The article written by Dr. Qian Pengcheng from the College of Chemistry & Materials Engineering as the first corresponding author entitled “Gold-catalysed asymmetric net addition of unactivated propargylic C–H bonds to tethered aldehydes” was published in Nature·Catalysis (DOI: 10.1038/s41929-020-00569-8).

This article studies the asymmetry of aldehydes. The asymmetric propargyl alcoholization of aldehydes can generate various chiral allyl alcohol, which is a very important reaction process in the field of organic chemistry. In such asymmetric synthesis processes, it is necessary to bond to Si, B, Al, Cu, Sn, Cr, In and other metal/non-metal propargyl structures as propargyl nucleophiles, thus participating in the propargylation reaction process in-situ or directly as raw materials.

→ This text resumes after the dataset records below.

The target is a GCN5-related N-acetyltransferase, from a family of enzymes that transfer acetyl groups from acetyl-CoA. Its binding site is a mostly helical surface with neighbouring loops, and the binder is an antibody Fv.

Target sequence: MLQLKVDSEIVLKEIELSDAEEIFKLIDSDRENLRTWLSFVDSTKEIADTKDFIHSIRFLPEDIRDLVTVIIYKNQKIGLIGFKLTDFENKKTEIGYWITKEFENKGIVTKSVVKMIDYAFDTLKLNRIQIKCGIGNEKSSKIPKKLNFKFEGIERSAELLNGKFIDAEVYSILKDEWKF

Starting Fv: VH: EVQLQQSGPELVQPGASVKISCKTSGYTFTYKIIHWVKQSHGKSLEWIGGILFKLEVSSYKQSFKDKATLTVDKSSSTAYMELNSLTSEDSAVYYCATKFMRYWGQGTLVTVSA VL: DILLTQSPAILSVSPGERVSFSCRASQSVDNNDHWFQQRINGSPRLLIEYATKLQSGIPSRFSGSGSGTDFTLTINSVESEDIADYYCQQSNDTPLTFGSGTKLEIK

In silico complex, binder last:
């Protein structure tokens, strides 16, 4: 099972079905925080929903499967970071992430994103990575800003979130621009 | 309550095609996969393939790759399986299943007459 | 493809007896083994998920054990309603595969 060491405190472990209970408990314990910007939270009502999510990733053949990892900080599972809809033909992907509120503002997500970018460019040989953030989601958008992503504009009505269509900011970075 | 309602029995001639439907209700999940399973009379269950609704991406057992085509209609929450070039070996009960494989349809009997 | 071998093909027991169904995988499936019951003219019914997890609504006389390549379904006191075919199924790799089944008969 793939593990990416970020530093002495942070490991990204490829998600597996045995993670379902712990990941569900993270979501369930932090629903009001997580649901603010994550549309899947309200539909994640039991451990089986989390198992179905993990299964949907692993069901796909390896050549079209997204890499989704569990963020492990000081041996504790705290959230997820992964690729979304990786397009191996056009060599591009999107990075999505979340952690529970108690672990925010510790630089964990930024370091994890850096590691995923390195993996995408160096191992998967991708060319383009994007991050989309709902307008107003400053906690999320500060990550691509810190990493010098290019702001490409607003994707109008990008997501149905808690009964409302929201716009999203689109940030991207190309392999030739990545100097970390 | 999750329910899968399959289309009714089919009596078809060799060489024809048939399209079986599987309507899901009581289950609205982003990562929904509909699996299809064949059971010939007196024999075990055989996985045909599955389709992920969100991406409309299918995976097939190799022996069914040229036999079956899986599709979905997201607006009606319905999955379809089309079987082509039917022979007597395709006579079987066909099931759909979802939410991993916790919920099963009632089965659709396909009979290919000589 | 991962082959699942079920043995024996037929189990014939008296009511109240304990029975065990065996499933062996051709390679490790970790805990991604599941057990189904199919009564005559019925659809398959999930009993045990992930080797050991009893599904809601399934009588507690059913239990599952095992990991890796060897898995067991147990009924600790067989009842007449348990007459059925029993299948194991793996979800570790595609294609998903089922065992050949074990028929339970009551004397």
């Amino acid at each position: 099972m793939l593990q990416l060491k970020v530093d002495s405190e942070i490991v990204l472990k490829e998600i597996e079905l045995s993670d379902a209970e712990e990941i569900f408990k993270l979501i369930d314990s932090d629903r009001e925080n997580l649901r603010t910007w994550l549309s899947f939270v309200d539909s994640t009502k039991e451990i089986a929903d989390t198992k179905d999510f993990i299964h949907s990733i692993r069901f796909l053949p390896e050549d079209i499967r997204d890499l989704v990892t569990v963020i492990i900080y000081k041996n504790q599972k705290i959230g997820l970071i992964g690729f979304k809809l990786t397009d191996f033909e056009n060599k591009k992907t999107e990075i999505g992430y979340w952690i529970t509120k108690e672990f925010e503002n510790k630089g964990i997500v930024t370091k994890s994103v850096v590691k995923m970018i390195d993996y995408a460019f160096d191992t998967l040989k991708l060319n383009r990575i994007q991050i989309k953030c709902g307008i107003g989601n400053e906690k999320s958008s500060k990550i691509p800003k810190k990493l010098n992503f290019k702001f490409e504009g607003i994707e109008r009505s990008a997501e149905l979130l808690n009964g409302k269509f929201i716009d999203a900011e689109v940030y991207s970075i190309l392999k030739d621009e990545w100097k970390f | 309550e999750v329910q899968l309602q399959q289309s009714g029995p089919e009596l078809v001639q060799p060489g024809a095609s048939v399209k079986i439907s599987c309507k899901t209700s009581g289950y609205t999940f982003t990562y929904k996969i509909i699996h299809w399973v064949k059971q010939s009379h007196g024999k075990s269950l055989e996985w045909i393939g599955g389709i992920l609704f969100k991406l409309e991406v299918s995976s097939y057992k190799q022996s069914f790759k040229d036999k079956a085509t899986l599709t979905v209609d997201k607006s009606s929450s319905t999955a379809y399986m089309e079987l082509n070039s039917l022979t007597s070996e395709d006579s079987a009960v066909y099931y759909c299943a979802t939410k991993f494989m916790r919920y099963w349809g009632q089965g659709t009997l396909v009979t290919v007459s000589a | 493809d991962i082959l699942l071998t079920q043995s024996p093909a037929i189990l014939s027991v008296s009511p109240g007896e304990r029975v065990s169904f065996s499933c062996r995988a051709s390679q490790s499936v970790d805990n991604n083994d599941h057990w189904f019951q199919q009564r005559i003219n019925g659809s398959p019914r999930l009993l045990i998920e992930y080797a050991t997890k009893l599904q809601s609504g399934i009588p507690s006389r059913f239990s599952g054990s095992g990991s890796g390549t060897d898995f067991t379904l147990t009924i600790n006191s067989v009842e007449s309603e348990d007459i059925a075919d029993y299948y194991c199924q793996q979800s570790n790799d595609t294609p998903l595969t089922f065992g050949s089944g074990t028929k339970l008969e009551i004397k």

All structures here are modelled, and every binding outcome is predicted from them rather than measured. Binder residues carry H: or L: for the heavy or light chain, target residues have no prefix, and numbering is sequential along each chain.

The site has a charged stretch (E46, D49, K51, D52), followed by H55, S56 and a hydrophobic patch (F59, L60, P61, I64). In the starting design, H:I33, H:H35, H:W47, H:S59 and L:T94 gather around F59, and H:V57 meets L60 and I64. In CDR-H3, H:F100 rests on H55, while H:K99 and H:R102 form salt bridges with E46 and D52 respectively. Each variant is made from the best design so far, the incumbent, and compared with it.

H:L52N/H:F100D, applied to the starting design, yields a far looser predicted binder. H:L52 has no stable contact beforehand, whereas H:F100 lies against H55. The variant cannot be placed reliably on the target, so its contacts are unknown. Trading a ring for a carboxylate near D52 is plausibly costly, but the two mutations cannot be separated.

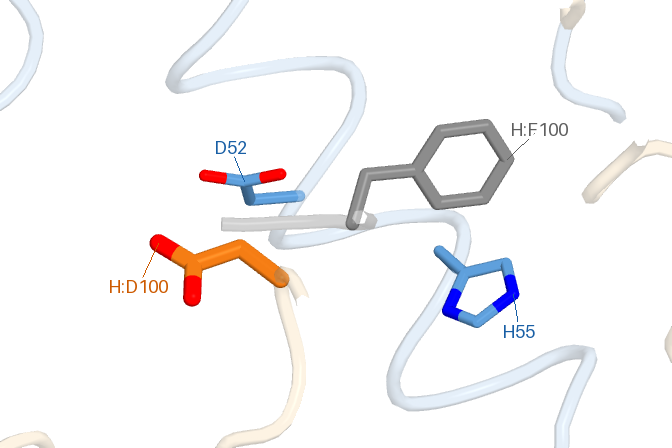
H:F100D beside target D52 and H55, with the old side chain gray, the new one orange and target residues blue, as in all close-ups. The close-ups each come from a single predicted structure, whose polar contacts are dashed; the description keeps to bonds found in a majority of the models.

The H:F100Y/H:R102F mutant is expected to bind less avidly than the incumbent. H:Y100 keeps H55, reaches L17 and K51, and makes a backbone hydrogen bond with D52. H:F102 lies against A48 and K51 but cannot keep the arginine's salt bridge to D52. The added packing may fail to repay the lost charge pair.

Compared with other traditional methods, the direct addition of the propargyl C-H bond to the carbonyl group is an atomic economy method, which can avoid the consumption of stoichiometric metal or substrate, and avoid the generation of stoichiometric metal salt waste. At the same time, the reaction can proceed through a continuous deprotonation-propargylation-protonation catalytic reaction. However, this catalytic reaction has not been reported in the current literature. At present, only achiral selectivity can be achieved, and it cannot be compatible with molecules containing α-C(sp3)-H bonds in aldehyde substrates. Conceptually, this substrate cannot be achieved by normal basic catalysis, because the proton acidity of the propargyl site (pKa>30) is lower than the acidity of the aldehyde group α-H (pKa≈17). Hence, the reaction is easier to proceed through self-aldol condensation reaction.

In view of this, Zhang Liming of UCSB, Qian Pengcheng of Wenzhou University, etc. reported a method to synthesize chiral propargyl alcohol under mild conditions by intramolecular transformation. This reaction synthesizes a chiral bifunctional phosphorus ligand. Through the tertiary organic amine (pKa≈10) on the phosphine ligand, when the acid aldehyde α-H is also present in the substrate molecule, the propargyl C-H bond of the molecule is effectively activated

The reaction has a wide range of substrate and functional group compatibility, and can synthesize homopropargyl alcohol with cyclopentane/cyclohexane with excellent enantioselectivity and trans selectivity. Whether the substrate contains chiral sites or not, both showed good reactivity. As a green and efficient synthesis method, the development of this reaction has important academic significance and application value.

Nature·Catalysis is a top international journal in the field of catalysis, with the IF of 30.5 in 2020 and an immediate IF of 42.

It is also the first time when the academic staff of Wenzhou University published an article in this journal.